Unfortunately, I didn’t get to enjoy much of it, as I had to work. (Bo Burnham, however, who put on a hilariously awkward show.) But I didn’t mind too much. After all, Monday is a day off for me. There will be a whole day for enjoying the warmth and sunshine that was surely to come.
So when I woke up this morning, I did so with a sleepy smile on my face. I laid in bed, thinking about all the nice things that I could do today. There would be a long run downtown. An after-lunch walk with Kyle, perhaps for some frozen yogurt. And maybe we could dig the grill out of the shed and grill us up some yumminess.

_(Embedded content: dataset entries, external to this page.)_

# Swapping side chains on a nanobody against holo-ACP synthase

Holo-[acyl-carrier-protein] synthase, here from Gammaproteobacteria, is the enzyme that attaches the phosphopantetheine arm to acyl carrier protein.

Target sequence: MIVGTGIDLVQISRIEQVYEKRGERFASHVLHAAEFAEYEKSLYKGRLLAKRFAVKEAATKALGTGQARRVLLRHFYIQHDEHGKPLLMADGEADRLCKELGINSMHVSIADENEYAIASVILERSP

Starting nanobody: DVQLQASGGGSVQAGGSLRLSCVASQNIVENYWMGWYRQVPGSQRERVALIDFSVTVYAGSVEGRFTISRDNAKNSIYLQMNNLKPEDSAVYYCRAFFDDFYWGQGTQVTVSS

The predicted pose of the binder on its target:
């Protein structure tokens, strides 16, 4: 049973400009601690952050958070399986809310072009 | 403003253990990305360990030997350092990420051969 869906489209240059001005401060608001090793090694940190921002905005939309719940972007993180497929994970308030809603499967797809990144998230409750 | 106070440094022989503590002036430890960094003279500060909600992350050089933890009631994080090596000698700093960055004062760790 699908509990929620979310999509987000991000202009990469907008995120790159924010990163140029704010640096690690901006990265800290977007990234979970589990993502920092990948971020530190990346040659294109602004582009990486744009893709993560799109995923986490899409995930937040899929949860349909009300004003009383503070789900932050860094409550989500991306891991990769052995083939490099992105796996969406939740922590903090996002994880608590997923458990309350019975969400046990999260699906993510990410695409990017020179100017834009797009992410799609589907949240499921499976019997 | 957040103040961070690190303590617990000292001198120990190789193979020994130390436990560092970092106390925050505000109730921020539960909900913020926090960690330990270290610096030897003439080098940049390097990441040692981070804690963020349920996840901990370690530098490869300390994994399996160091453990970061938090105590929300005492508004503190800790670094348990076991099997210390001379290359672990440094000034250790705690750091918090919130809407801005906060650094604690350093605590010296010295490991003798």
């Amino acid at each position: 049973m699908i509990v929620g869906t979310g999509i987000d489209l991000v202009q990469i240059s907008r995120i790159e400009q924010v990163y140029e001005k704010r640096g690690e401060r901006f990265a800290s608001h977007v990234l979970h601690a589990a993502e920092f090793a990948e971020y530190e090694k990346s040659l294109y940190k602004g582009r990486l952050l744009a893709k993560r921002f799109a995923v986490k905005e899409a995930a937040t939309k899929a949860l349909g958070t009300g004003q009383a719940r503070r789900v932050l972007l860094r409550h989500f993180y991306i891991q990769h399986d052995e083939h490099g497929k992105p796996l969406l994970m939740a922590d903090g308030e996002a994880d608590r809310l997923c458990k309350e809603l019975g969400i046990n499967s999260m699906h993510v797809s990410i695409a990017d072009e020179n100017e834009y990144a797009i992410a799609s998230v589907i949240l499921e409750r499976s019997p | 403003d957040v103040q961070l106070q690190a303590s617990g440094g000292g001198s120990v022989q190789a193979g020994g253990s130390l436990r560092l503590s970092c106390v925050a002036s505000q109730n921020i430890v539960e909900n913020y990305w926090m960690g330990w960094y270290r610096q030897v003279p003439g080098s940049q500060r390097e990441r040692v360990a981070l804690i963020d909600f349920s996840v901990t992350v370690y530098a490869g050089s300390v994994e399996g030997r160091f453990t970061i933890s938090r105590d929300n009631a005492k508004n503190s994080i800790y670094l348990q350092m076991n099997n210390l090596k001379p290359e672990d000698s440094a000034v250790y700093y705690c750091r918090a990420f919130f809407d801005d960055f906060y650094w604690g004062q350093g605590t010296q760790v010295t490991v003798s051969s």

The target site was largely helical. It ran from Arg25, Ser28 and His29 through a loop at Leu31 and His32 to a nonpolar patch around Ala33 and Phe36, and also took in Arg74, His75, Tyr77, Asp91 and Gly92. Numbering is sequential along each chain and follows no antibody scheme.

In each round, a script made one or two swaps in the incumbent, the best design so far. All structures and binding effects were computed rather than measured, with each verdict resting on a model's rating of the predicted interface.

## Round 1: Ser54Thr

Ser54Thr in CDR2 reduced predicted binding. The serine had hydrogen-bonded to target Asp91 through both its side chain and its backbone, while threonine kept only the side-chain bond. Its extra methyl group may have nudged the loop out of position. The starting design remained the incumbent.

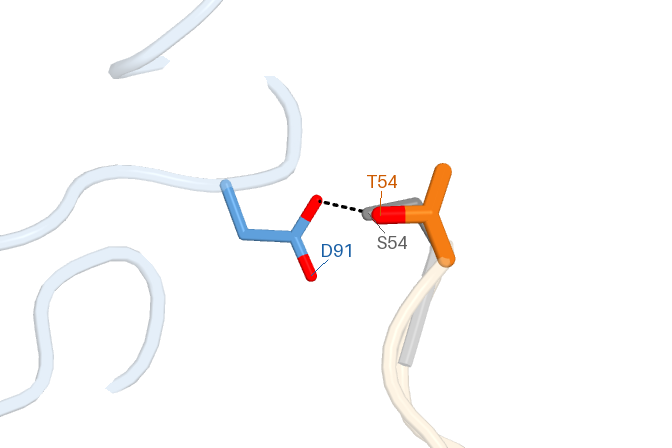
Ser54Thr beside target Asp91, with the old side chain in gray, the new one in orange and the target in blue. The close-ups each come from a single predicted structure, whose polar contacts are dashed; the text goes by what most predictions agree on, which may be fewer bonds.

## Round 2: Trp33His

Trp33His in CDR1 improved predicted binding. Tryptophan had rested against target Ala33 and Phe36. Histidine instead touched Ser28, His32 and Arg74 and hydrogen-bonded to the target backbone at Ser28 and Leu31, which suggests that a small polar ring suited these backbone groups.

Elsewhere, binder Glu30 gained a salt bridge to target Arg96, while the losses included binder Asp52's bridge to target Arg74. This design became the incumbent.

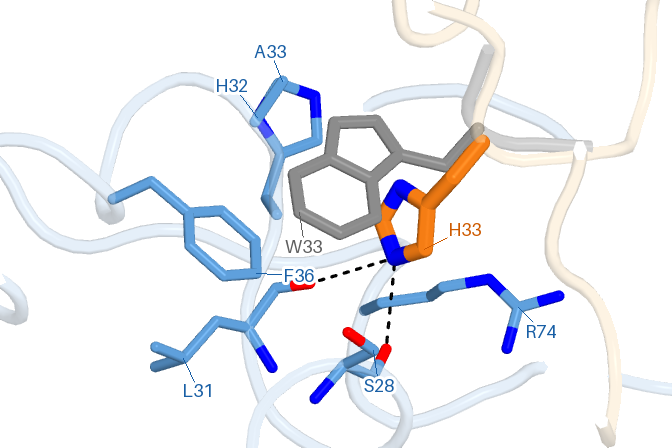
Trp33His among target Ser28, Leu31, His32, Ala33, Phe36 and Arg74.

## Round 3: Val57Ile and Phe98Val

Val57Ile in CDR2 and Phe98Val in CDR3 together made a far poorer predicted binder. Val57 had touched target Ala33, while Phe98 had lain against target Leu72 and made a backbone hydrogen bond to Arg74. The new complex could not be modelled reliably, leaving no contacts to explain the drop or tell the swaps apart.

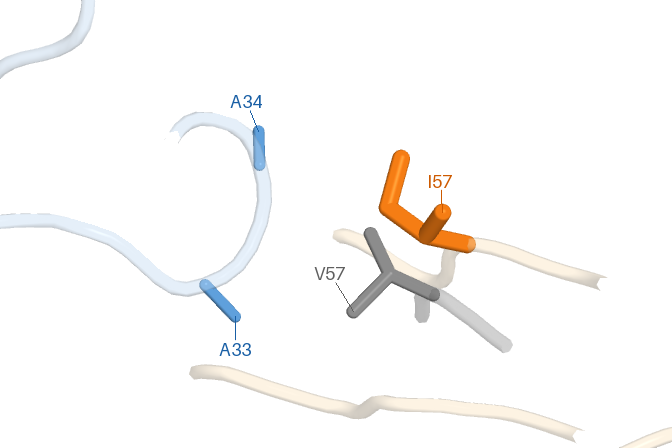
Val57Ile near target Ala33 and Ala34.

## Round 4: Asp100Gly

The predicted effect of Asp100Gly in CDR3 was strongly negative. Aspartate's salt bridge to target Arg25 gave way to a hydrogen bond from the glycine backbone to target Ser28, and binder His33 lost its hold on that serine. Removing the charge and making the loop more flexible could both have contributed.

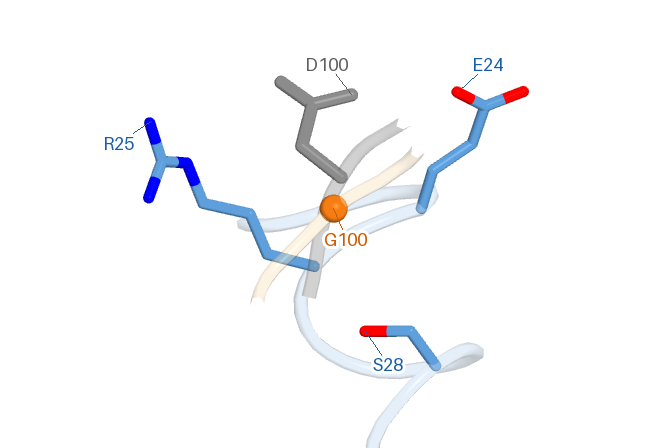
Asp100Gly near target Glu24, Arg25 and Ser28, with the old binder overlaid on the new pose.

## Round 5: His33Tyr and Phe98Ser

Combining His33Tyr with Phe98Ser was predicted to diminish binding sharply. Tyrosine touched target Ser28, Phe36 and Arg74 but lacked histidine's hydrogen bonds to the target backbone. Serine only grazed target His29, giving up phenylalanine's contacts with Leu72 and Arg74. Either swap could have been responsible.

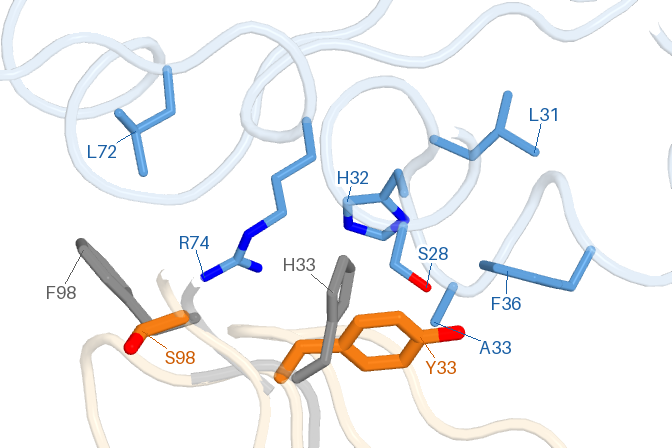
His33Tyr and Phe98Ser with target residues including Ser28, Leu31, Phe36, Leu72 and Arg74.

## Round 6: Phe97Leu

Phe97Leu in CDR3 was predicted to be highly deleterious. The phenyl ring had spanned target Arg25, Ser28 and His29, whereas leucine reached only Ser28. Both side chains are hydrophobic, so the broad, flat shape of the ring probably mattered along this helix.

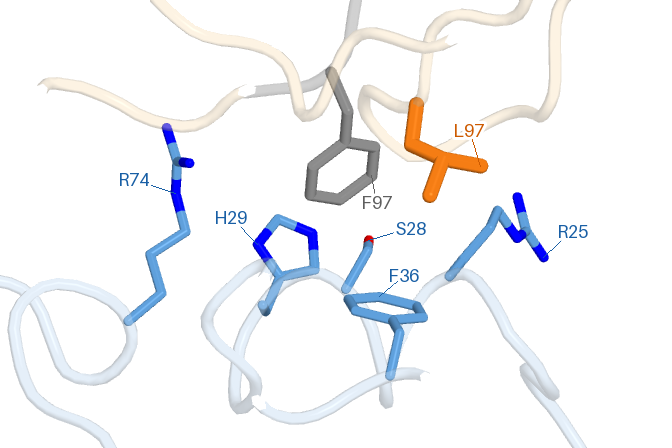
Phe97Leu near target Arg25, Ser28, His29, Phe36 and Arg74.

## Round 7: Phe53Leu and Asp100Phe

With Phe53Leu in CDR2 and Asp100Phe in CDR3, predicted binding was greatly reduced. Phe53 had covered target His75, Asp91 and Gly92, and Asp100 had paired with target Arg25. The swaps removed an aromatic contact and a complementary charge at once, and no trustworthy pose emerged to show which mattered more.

It was going to be a wonderful lazy spring day.
These dreams of robins and rays were immediately smashed against the sidewalk, however, when I got out of bed and pulled the curtains aside for a peek at my perfect spring day and saw what looked like a fucking blizzard. Think I’m kidding? Look at this shit.
So much for my run. So much for our walk. So much for some motherfucking grilled chicken. My beautiful spring day is now covered in two inches of snow, and I just wasn’t emotionally prepared for this. Of course, it does explain the white string hanging from Mother Nature’s giant, angry vagina, because this bitch is clearly on the rag. Someone tell her she’s skinny and give her a chocolate bar already, so we can have our springtime back.
And in the meantime, at least there’s always skiing.